- Chinese: 曹性

Standard Mandarin
- Hanyu Pinyin: Cáo Xìng
- Wade–Giles: Ts'ao Hsing

= Cao Xing =

2nd-century military officer serving Lu Bu

Cao Xing ( 190s) was a military officer serving under the warlord Lü Bu in the late Eastern Han dynasty of China.

==In historical records==
Cao Xing was a subordinate of Hao Meng, an officer serving under Lü Bu. One night in July or August 196, Hao Meng started a rebellion against Lü Bu in Xiapi (下邳; present-day Pizhou, Jiangsu), the capital of Lü Bu's domain Xu Province, and attacked Xiapi's administrative office. Lü Bu escaped from the office and went to the camp of his subordinate Gao Shun. Gao Shun led his soldiers to Lü Bu's office and drove away the rebels, who fled back to their own camp.

Cao Xing refused to betray Lü Bu so he turned against Hao Meng and fought with his superior. During the fight, although Hao Meng injured Cao Xing with his spear, Cao Xing also managed to cut off one of Hao Meng's arms. By then, Gao Shun had shown up to attack Hao Meng's camp and he beheaded the traitor. Cao Xing was placed on a stretcher and sent to Xiapi to meet Lü Bu.

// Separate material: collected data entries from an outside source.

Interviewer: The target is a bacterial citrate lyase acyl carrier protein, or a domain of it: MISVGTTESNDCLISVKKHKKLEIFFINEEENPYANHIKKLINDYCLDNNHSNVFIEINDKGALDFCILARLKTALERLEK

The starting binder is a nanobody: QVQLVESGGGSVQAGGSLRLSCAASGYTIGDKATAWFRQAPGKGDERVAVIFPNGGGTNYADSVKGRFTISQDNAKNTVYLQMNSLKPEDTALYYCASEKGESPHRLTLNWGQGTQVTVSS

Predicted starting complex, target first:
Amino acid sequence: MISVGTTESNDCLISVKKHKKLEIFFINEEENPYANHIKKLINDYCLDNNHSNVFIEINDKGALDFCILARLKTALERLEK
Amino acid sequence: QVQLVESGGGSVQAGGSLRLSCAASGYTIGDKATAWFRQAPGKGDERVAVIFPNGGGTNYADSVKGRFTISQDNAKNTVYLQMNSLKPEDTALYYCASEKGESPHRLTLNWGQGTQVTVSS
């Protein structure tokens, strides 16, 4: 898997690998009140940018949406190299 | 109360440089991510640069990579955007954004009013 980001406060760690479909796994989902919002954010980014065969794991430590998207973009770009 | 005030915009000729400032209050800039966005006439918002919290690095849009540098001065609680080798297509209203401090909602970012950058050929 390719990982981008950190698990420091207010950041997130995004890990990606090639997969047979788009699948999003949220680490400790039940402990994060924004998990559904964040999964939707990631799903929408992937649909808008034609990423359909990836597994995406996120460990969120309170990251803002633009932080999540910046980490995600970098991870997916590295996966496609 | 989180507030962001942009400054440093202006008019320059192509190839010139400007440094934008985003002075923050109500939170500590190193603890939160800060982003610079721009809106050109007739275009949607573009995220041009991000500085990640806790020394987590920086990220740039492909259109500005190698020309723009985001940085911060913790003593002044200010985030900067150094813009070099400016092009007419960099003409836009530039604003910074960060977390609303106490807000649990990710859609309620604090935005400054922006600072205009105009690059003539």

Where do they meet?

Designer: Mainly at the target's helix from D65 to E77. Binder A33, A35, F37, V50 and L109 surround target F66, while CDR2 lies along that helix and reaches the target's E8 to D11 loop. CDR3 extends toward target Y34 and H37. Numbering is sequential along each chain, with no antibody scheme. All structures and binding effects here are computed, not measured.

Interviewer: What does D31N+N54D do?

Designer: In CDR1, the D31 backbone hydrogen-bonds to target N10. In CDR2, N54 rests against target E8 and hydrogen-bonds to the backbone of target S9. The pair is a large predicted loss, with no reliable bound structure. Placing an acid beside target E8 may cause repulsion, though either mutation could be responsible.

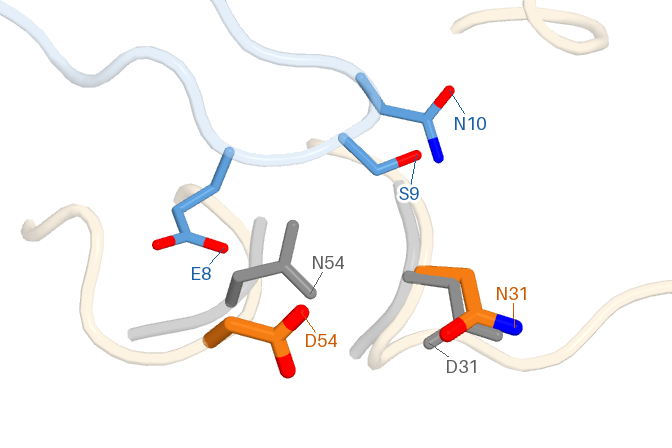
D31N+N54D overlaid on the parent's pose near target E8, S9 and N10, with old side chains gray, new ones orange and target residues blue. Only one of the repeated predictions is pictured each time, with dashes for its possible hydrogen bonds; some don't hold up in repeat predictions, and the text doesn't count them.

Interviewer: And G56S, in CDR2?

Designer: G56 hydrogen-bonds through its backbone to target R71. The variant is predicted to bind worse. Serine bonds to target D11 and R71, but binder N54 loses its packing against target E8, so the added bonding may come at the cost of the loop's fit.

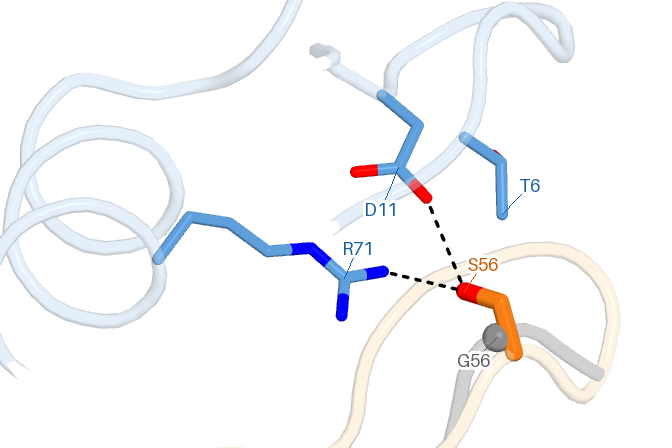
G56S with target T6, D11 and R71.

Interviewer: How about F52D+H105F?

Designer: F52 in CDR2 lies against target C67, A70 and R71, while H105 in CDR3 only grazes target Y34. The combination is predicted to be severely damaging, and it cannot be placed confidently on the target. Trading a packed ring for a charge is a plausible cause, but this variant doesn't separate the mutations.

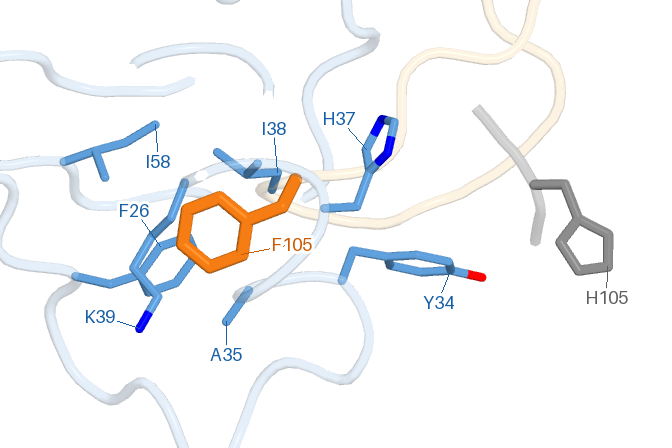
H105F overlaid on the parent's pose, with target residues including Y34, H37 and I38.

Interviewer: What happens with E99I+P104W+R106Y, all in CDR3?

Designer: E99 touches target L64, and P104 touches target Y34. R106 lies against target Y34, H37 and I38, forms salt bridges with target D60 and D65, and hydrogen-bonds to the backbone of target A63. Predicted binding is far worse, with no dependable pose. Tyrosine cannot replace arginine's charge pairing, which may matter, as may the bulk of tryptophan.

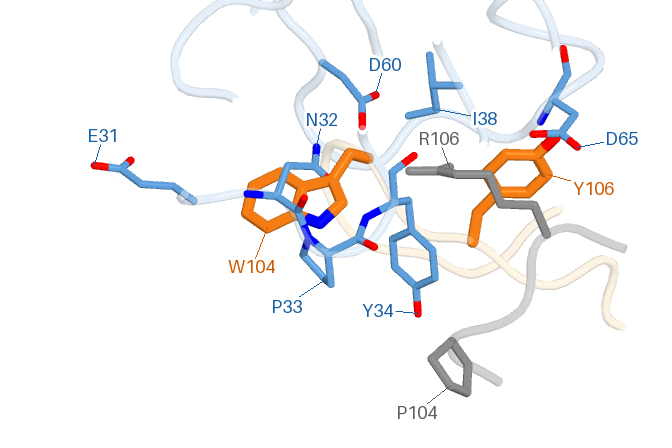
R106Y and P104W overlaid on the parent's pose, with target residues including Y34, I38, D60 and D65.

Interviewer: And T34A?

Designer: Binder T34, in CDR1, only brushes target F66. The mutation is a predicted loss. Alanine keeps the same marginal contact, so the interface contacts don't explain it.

Lü Bu asked him: "Hao Meng was instigated by Yuan Shu. Who else is involved in the plot?" Cao Xing replied: "Chen Gong is an accomplice." At the time, Chen Gong was nearby and he gave an obvious angry expression when his name was mentioned. Lü Bu felt that Chen Gong was his key adviser so he refused to believe the accusation. Cao Xing said: "Hao Meng often urged me to rebel, but I said that you, General, are like a god and cannot be defeated. Unfortunately, Hao Meng refused to believe what I told him." Lü Bu then exclaimed: "You are a true soldier!" He treated Cao Xing well and placed him in charge of Hao Meng's men after he had recovered.

==In Romance of the Three Kingdoms==
In the 14th-century historical novel Romance of the Three Kingdoms, Cao Xing played a greater role in the events preceding the Battle of Xiapi in 198. Cao Xing and Gao Shun were sent by Lü Bu to defend Xiaopei (小沛; present-day Pei County, Jiangsu) from Cao Cao's general Xiahou Dun. When the two armies met outside the city, Xiahou Dun duelled with Gao Shun for about 40 or 50 rounds before Gao Shun retreated. While pursuing Gao Shun, Xiahou Dun was hit in the left eye by an arrow fired by Cao Xing. With a cry, Xiahou Dun pulled out the arrow along with his eyeball. He exclaimed: "Essence of my father, blood of my mother, I cannot throw this away!" He then swallowed his eyeball and charged towards Cao Xing and impaled the latter right in the face with his spear. Cao Xing fell off his horse and died.